(Collected data entries)
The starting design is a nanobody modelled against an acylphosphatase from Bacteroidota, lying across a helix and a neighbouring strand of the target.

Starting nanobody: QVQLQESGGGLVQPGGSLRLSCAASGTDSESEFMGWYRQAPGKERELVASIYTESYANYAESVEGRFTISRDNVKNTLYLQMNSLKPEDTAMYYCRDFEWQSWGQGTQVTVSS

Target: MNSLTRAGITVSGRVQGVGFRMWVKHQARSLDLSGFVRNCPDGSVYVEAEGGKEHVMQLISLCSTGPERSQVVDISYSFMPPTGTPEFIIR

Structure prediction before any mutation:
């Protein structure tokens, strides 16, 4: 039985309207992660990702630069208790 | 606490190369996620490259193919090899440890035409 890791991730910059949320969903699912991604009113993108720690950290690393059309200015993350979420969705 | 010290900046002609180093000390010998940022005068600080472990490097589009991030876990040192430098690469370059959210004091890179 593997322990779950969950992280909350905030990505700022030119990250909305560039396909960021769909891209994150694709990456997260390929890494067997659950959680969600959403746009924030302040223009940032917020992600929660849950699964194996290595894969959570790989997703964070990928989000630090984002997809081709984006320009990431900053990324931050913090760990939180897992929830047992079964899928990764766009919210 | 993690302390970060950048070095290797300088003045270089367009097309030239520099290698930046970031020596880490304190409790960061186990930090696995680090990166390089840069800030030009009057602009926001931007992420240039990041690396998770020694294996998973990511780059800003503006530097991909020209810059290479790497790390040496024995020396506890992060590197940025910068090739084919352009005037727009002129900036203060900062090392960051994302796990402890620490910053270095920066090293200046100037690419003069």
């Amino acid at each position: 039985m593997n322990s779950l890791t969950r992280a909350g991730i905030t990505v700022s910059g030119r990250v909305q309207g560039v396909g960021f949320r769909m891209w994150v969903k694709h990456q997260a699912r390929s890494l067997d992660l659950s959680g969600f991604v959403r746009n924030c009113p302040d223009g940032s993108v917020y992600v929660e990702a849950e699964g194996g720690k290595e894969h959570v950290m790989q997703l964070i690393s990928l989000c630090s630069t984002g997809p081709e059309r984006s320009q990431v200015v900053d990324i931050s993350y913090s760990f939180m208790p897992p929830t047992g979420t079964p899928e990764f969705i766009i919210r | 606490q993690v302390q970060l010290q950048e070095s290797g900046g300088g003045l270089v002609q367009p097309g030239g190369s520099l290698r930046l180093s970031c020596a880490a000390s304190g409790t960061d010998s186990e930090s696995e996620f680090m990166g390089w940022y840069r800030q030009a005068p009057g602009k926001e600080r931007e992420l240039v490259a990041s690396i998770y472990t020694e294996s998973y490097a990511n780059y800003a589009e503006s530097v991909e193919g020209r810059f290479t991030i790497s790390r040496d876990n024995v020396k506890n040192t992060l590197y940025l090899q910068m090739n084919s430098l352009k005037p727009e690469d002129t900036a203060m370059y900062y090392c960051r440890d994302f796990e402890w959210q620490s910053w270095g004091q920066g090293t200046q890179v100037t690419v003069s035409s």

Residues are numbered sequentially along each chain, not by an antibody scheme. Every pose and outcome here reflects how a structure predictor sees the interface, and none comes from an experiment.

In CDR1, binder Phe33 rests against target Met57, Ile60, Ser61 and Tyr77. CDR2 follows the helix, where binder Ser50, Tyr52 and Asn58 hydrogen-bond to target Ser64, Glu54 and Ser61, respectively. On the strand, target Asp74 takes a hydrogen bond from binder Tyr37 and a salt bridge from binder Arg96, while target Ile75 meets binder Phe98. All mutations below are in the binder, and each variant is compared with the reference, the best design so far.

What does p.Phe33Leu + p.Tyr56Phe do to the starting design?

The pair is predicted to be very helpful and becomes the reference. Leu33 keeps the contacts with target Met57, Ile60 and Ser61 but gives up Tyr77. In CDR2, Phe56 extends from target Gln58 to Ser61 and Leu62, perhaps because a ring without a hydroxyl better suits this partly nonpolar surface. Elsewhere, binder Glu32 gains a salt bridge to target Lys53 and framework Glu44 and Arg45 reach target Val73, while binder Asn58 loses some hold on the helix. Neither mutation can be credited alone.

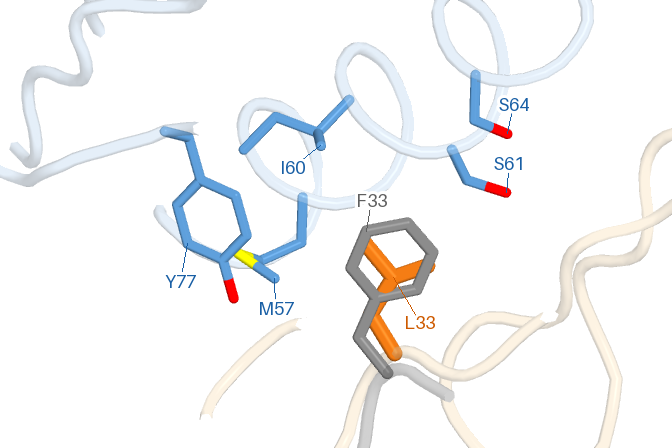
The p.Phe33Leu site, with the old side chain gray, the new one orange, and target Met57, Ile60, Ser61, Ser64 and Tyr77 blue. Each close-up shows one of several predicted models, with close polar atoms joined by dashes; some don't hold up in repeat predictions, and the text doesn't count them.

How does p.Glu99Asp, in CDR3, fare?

Description of the task ->
Given the records above, reproduce precisely and only the lines between the line holding "Residues are numbered" and the line holding "What does p.Phe33Leu", inclusive.

Answer to this exercise ->
Residues are numbered sequentially along each chain, not by an antibody scheme. Every pose and outcome here reflects how a structure predictor sees the interface, and none comes from an experiment.

In CDR1, binder Phe33 rests against target Met57, Ile60, Ser61 and Tyr77. CDR2 follows the helix, where binder Ser50, Tyr52 and Asn58 hydrogen-bond to target Ser64, Glu54 and Ser61, respectively. On the strand, target Asp74 takes a hydrogen bond from binder Tyr37 and a salt bridge from binder Arg96, while target Ile75 meets binder Phe98. All mutations below are in the binder, and each variant is compared with the reference, the best design so far.

What does p.Phe33Leu + p.Tyr56Phe do to the starting design?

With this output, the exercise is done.